Luke Abbott: Holkham Drones (Border Community/Audioglobe)

chksw Non so quante volte vi sia capitato di provare a trasformare uno scatolone in altro. Dico rubare un cartone dal retro della Coop sotto casa e tentare di regalargli un’altra forma, una nuova vita. Non so, provare a farne un bus. I finestrini, le ruote, le porte per salire, il volante, il posto dell’autista. Il vano per i bagagli e i sedili. Ecco, una cosa cosi. Non so a voi, però a me capita sempre che ad un certo punto manchi qualcosa. Non si accende, non parte, non si muove, non arriva da nessuna parte. Insomma, rimane uno scatolone. Uno scarto (più o meno) sopravvissuto alla grande distribuzione. Un pezzo di carta scura. Lo stesso pezzo di carta che Luke Abbott sarebbe capace di far parlare ridere piangere correre danzare. Andare ovunque, suonare.
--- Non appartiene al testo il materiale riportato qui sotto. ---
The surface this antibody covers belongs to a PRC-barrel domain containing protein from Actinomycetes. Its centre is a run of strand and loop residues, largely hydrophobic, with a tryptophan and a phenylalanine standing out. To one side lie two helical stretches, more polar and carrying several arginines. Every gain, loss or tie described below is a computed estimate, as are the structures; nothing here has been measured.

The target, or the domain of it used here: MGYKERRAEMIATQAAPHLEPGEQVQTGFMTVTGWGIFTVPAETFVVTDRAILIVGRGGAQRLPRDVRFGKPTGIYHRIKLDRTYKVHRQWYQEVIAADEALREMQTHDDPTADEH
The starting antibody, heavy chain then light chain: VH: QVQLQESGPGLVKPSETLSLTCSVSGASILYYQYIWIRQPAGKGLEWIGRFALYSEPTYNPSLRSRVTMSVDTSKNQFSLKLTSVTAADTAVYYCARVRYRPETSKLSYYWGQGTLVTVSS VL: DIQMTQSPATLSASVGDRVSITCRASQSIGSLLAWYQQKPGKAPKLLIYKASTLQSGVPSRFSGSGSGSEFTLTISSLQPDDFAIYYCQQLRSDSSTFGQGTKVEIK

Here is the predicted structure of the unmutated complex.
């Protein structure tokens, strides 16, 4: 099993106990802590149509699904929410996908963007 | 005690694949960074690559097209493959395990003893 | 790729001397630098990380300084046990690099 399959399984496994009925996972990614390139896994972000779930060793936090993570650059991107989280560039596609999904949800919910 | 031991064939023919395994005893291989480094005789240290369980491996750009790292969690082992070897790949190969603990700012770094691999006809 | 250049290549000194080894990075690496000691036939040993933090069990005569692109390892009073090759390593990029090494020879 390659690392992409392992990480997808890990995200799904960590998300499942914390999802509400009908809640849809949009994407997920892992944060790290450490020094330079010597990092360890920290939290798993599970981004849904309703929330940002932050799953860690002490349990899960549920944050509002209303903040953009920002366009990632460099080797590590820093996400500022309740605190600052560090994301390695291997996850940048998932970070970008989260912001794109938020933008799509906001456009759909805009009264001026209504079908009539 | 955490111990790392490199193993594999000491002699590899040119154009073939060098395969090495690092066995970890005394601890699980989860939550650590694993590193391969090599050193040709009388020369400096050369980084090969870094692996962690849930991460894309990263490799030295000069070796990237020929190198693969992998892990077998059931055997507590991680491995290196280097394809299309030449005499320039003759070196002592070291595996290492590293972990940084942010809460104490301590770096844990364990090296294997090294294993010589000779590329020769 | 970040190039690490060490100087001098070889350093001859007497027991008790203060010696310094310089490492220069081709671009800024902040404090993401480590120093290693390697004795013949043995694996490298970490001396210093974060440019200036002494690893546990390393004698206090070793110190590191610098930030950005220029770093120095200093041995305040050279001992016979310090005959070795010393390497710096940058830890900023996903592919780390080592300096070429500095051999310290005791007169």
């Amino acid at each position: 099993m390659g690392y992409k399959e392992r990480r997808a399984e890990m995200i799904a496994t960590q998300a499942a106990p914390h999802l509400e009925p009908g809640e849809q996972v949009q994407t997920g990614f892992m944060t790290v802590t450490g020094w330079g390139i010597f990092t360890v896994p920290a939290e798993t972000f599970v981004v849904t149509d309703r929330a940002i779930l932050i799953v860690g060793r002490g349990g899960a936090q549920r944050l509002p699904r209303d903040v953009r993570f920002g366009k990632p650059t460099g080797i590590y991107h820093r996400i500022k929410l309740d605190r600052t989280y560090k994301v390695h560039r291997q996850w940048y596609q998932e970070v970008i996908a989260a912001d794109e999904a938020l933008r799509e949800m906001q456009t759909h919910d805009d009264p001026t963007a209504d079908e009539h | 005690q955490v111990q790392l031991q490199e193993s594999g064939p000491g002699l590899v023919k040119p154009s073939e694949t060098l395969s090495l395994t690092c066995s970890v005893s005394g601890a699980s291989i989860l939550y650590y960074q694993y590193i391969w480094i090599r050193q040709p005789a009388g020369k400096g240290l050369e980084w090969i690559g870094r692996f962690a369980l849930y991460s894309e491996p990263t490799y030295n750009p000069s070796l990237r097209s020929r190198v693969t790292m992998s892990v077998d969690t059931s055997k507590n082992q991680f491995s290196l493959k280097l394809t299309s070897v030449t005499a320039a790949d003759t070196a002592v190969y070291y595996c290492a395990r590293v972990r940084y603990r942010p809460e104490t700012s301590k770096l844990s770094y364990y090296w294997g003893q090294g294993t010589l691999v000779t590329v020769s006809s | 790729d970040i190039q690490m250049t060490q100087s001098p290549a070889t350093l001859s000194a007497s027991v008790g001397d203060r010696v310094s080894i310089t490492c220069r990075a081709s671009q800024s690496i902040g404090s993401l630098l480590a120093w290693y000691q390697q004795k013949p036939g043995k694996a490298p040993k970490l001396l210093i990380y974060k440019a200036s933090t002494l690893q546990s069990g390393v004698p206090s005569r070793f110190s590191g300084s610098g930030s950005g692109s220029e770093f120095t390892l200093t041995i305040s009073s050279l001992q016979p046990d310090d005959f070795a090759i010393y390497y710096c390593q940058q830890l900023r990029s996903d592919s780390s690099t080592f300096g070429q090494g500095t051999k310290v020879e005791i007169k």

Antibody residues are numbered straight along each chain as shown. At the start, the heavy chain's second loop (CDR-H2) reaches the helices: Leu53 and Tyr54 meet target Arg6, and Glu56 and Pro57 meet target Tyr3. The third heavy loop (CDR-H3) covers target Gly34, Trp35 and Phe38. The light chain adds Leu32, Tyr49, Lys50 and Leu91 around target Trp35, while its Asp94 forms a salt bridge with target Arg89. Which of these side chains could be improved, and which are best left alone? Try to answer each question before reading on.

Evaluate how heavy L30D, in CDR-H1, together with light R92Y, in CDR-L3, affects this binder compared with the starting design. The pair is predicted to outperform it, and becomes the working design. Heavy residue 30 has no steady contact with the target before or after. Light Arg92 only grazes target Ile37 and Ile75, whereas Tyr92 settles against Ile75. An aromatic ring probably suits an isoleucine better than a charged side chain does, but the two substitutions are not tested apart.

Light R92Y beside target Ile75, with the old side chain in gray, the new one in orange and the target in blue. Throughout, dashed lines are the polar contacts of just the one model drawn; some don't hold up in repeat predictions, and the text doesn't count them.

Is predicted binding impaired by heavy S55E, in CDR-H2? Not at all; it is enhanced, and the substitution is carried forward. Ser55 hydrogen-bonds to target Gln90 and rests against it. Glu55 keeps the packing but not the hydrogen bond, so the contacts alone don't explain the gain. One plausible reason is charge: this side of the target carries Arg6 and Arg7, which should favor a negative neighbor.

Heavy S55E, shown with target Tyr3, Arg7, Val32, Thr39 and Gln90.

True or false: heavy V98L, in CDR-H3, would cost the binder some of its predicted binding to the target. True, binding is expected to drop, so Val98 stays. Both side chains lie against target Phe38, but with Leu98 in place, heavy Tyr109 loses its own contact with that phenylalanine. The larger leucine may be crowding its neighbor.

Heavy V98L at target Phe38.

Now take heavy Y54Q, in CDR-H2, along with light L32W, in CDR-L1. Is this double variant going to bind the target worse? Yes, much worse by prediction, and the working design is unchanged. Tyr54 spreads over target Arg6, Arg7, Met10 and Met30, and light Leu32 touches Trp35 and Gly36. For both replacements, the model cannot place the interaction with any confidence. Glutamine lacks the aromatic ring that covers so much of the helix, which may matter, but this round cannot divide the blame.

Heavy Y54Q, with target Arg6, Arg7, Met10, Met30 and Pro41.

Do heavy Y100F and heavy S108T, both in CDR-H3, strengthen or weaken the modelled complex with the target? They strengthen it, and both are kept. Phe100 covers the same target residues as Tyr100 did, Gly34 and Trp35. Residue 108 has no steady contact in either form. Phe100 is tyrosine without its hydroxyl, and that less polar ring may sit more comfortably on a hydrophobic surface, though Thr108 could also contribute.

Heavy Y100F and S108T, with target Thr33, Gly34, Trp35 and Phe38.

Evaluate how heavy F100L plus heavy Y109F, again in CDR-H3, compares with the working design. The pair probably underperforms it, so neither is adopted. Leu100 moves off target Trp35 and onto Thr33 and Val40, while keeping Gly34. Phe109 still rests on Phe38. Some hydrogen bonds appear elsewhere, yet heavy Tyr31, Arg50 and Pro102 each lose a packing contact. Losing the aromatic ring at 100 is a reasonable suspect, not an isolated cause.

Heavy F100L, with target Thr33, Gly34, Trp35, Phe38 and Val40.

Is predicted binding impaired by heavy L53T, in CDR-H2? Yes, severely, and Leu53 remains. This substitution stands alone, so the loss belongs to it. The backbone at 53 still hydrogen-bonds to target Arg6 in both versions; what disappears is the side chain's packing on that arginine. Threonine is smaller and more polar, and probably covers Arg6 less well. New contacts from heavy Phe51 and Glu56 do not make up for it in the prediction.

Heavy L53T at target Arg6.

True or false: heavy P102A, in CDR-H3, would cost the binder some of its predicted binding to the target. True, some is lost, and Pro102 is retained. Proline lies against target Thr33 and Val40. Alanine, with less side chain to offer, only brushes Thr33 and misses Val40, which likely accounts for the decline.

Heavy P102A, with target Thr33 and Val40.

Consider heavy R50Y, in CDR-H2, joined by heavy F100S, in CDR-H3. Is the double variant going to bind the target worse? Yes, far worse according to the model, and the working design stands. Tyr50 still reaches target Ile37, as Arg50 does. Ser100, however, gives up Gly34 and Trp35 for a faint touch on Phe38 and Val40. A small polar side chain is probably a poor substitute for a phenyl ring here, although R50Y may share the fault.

Una scatola (due scatole, tre scatole, quattro scatole e qualche cavo) in grado di restituire quel suono kraut e sintetico che in Holkham Drones -primo LP dell’artista di Norfolk su Border Community- diventa un racconto che non si può scrivere. Una traiettoria lucida e meravigliosa tra ampi scenari à la Boards Of Canada, texture organiche simil-Emeralds e la techno dello stesso James Holden. Una magia, insomma, inventata con qualche macchina recuperata chissà dove. Macchina che probabilmente agli occhi di molti resterà per sempre soltanto uno scatolone immobile. Senza finestrini. Senza colore. Un pezzo di carta scura abbandonato sul retro di un supermercato.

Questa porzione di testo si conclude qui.